> [Exercise objective]:
From the entries below, tally how many lines contain "histidine" and report only that figure.

> [Excerpted data]:
'''

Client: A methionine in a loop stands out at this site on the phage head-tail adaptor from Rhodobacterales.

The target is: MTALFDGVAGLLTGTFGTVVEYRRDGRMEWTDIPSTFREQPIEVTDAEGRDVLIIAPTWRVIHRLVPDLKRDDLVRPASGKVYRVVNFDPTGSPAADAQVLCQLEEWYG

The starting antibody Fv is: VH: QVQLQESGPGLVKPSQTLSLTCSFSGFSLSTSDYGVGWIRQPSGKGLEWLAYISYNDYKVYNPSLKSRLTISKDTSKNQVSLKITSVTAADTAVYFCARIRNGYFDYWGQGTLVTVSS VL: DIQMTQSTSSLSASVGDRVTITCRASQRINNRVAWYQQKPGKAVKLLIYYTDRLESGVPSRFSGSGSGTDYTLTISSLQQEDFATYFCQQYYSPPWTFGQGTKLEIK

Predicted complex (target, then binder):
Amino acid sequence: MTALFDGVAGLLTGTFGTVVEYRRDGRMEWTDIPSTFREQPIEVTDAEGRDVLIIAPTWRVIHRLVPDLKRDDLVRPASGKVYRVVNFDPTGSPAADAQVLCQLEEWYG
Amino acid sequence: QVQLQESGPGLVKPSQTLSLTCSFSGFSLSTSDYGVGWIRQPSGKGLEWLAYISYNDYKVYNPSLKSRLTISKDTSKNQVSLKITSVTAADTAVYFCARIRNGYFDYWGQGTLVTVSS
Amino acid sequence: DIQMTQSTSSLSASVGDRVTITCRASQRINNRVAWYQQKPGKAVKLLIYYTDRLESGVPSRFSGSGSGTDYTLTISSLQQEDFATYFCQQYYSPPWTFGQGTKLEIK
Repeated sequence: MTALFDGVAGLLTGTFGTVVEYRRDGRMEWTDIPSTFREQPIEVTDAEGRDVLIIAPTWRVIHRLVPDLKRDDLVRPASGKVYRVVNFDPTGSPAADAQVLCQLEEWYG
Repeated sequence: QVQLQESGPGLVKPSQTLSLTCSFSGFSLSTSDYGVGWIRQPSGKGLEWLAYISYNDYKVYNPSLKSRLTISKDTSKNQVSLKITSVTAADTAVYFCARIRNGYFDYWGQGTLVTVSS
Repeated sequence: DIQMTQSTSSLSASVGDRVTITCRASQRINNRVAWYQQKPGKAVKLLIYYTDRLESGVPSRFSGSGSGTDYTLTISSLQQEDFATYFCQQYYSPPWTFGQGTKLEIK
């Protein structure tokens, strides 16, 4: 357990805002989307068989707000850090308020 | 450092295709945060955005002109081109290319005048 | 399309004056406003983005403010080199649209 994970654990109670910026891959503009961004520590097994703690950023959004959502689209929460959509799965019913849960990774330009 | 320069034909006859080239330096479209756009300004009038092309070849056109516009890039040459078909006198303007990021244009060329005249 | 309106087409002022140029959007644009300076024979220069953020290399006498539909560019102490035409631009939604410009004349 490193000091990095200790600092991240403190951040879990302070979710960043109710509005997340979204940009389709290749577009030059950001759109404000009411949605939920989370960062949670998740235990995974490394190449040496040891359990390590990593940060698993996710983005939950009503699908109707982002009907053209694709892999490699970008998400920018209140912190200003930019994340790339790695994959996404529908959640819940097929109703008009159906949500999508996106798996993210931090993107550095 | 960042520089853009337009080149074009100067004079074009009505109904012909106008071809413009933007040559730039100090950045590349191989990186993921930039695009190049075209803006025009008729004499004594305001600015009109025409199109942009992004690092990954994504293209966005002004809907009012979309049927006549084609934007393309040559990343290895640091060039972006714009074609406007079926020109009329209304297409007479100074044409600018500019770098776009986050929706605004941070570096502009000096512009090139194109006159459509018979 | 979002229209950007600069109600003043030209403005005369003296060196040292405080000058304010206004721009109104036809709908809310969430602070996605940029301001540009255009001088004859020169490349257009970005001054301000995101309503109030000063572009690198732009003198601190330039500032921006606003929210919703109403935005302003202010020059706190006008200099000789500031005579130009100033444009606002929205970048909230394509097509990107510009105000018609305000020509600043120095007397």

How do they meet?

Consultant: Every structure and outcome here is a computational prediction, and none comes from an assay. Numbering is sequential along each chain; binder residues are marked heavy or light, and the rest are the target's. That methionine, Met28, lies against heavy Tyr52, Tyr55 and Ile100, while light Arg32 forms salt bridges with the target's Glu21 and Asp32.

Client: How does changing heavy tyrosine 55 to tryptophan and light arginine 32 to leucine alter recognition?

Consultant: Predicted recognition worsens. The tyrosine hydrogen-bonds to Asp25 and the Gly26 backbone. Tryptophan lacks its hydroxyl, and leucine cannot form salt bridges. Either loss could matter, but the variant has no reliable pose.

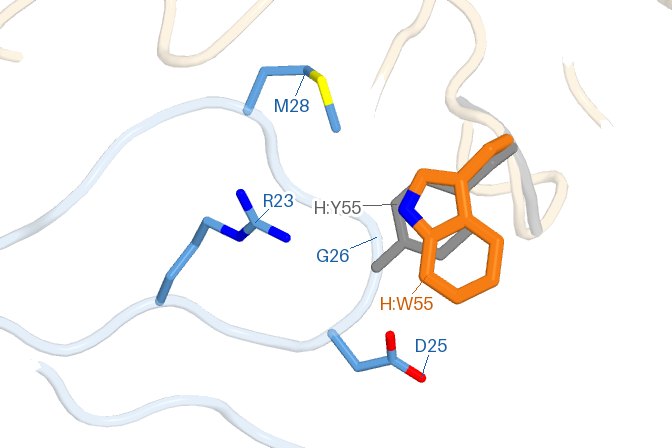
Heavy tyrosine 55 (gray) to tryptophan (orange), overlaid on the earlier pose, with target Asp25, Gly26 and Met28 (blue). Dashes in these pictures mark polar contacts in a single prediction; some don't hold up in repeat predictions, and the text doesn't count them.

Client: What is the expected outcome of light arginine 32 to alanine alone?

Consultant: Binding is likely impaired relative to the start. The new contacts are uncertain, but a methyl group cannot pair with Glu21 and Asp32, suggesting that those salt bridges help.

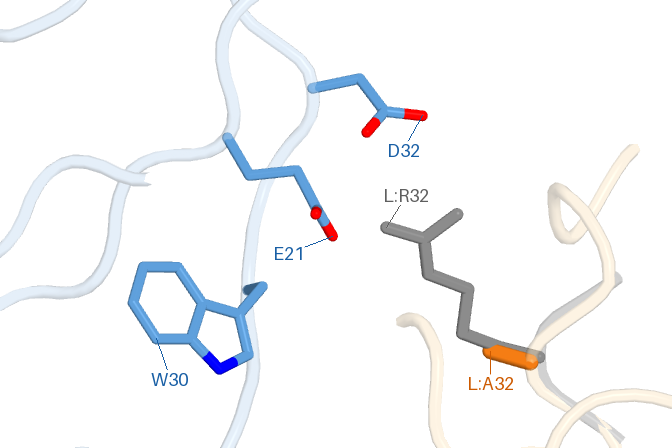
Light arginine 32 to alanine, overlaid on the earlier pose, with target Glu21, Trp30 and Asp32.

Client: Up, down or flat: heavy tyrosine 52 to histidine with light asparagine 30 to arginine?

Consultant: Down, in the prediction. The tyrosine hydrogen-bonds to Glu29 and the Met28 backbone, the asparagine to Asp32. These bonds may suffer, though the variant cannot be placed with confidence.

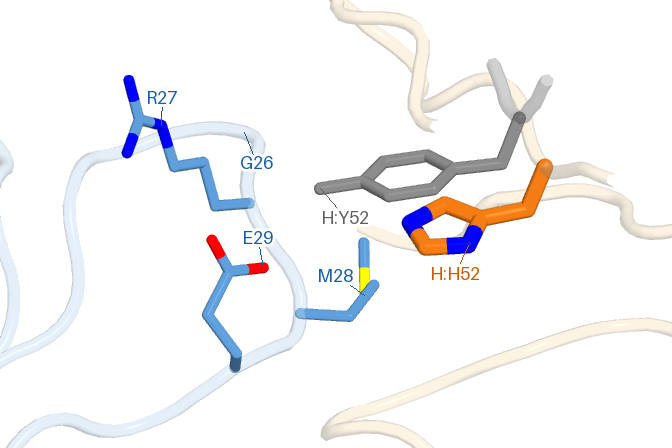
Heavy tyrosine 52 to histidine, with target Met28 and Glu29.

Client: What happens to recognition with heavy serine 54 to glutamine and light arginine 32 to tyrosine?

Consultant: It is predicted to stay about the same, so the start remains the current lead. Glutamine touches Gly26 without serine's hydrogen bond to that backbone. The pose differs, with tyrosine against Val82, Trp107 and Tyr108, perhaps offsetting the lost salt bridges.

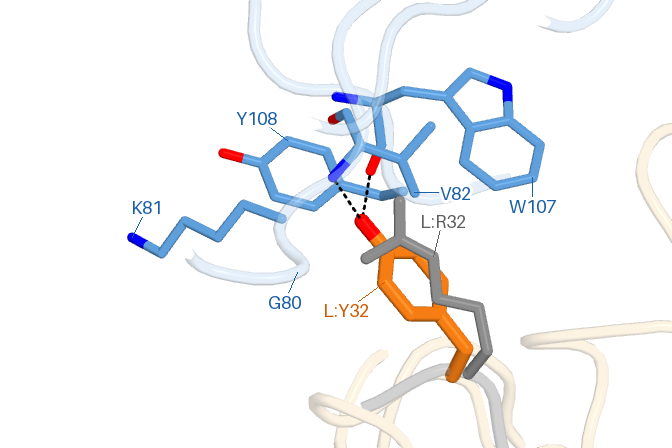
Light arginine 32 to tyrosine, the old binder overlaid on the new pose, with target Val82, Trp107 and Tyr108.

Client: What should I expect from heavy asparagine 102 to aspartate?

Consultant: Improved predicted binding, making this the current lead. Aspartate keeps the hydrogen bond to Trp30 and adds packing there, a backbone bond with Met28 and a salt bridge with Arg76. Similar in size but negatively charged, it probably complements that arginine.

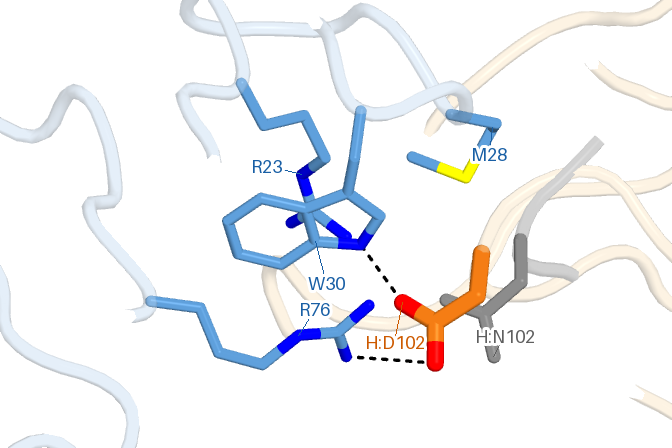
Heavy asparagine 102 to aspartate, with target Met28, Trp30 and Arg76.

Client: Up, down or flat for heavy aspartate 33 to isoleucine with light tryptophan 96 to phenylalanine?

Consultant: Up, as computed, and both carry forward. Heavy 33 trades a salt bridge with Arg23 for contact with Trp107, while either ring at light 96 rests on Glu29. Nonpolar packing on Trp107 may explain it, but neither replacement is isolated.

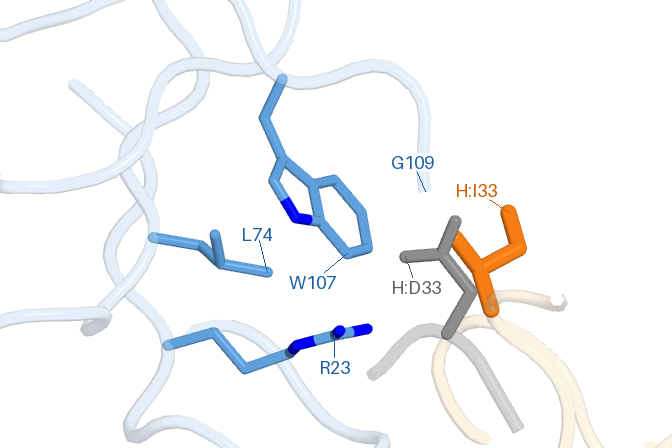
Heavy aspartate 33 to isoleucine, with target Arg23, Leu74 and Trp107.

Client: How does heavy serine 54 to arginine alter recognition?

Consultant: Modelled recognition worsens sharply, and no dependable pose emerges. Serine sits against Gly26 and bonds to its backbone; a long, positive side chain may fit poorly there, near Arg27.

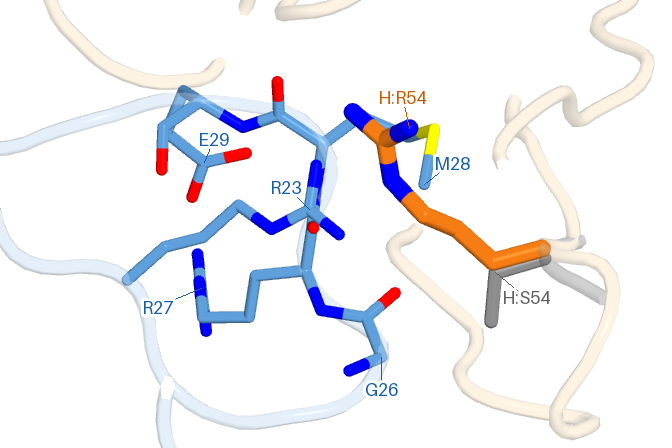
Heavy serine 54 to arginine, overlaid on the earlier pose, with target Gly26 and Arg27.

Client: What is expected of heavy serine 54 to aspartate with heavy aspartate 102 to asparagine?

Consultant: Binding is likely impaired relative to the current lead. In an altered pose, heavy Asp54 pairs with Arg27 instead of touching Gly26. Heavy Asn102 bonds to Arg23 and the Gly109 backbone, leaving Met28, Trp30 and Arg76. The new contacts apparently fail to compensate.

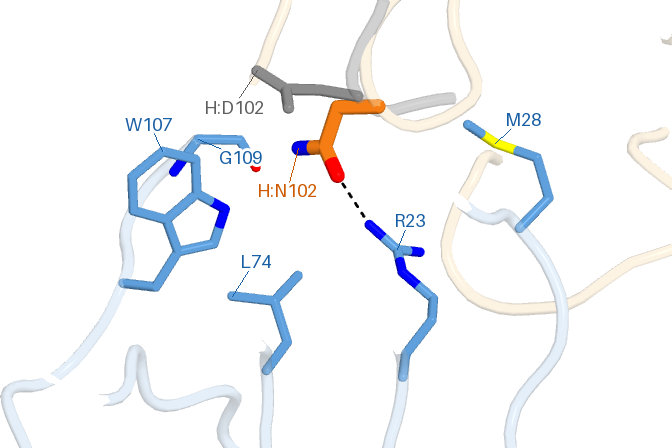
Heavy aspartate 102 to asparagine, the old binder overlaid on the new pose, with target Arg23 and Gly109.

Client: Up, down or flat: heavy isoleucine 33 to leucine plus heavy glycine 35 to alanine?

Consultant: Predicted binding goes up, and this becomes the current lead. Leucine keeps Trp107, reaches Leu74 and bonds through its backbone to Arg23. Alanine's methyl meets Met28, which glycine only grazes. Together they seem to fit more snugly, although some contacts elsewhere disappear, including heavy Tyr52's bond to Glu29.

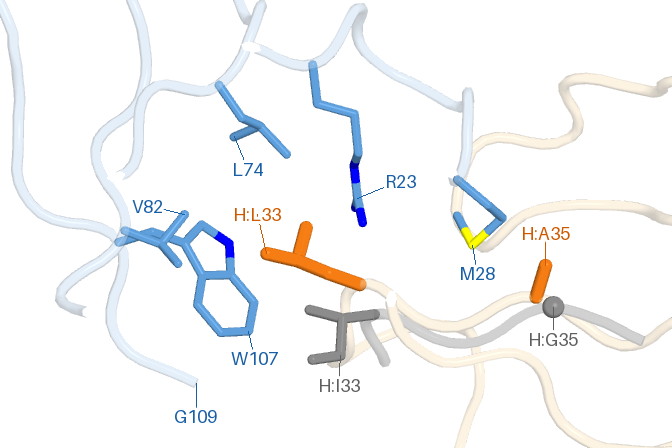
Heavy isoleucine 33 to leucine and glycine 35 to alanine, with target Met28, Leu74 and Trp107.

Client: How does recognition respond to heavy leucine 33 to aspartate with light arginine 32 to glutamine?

'''

> [Exercise output]:
2